Mimoo held on to Harry’s arm. He nodded politely, listening as if deep in thought. The day was waning and the shadows were long.
“But if that is true, señora,” Harry said, as they began slowly to walk up the stairs, with Ben carrying one of the trunks behind them, “why did you leave your homeland? You must have thought you could find a better life here, no?”
“No,” replied Mimoo. “That is not why we left.”
“Why then?”
The weary Italian woman nodded at her children behind her. “Where we come from, everybody lives only one kind of life. Alessandro said he wanted his children to choose the life, not the life to choose the children. And also,” she added, panting, slowing down and wiping her brow, “he said America is the only place in the world where even the poor can be smart.”

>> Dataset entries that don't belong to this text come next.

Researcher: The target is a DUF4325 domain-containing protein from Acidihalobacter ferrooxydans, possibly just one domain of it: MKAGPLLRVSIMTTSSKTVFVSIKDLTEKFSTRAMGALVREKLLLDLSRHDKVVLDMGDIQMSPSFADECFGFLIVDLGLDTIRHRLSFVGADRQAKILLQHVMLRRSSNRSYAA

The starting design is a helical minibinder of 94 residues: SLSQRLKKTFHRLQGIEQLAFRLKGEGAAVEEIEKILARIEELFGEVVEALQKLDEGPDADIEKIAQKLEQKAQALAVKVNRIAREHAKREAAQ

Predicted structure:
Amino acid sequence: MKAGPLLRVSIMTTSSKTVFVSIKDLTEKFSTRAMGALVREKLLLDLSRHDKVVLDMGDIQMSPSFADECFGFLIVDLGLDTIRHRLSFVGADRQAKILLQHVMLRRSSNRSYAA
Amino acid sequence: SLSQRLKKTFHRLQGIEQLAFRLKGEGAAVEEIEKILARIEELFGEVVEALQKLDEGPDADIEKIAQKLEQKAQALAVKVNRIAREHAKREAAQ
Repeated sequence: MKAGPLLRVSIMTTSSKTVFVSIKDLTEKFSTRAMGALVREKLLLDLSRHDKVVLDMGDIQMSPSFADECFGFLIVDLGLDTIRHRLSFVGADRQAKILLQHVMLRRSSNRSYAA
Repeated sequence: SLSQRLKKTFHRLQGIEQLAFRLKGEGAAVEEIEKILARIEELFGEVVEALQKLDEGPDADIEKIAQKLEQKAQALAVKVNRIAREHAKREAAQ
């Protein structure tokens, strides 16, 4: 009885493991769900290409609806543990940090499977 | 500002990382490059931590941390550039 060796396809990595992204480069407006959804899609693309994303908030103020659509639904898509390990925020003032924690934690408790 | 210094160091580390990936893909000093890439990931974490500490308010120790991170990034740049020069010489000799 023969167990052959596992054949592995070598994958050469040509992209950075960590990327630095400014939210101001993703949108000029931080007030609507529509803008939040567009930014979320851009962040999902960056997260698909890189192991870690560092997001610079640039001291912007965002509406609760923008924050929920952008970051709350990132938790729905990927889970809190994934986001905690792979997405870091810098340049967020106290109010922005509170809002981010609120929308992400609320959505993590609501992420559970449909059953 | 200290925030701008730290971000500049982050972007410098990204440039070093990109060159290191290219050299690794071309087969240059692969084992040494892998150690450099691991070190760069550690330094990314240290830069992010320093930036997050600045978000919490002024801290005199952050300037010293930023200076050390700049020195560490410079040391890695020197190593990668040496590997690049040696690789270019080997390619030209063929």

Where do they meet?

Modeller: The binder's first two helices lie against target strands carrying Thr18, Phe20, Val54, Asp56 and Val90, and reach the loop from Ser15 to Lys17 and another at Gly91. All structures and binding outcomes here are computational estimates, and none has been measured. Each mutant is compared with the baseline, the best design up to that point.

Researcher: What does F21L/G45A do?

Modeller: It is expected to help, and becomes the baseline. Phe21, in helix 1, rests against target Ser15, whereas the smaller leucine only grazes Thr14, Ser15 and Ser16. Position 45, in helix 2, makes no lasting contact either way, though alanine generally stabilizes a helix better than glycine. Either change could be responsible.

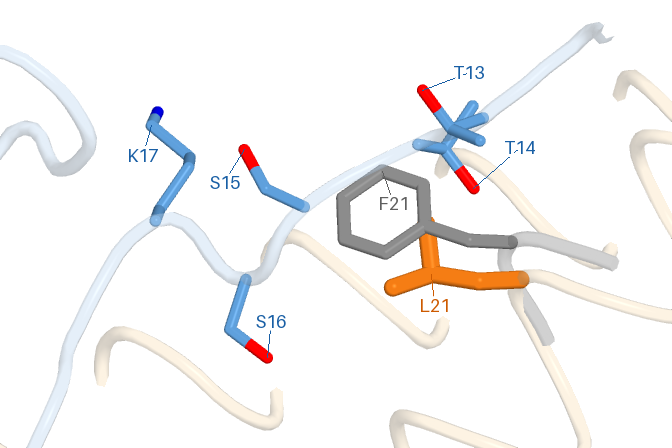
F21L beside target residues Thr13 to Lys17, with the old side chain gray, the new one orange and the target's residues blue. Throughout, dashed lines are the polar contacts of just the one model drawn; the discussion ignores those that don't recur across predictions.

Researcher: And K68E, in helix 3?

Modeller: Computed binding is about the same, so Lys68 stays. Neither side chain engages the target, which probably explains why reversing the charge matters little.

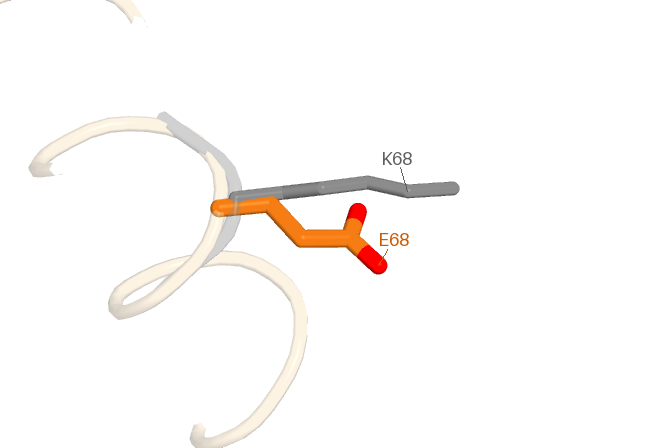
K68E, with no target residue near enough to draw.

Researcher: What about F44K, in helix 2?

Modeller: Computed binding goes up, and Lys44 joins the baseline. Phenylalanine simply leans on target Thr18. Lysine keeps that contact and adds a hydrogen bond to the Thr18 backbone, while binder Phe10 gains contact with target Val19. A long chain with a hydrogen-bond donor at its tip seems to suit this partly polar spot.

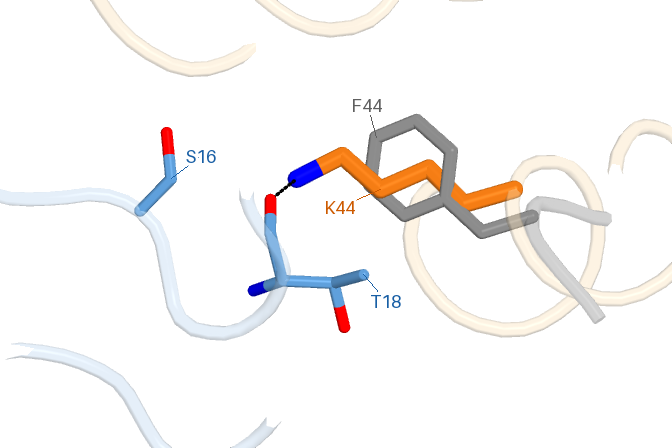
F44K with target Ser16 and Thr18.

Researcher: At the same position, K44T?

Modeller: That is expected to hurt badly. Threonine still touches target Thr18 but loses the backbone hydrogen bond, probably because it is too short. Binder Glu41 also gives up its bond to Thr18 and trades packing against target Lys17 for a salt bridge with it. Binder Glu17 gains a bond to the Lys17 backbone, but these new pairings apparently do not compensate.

“Well, Harry wouldn’t know anything about that,” Ben cheerfully chimed in, hurling one of the trunks onto the landing. “Because he, unfortunately, is neither.”
2
Harry and Ben and a reluctant Salvo left to go get some dinner, while Gina and her mother nested in the two small rooms by putting fresh linen on the dining table. Mimoo ordered Gina not to take too many things out, since they would have to repack them before they left the following morning. Gina unpacked too much anyway. She was hoping her mother might change her mind and let them stay. “I’m not a child, Mimoo,” she said quietly, while fixing her hair, hoping her mother wouldn’t hear, but wanting her mother to hear.
“You are still a child,” said Mimoo, who heard everything. “And I want to keep you that way—for your father—as long as possible.”
“Papa would want me to be happy, no?”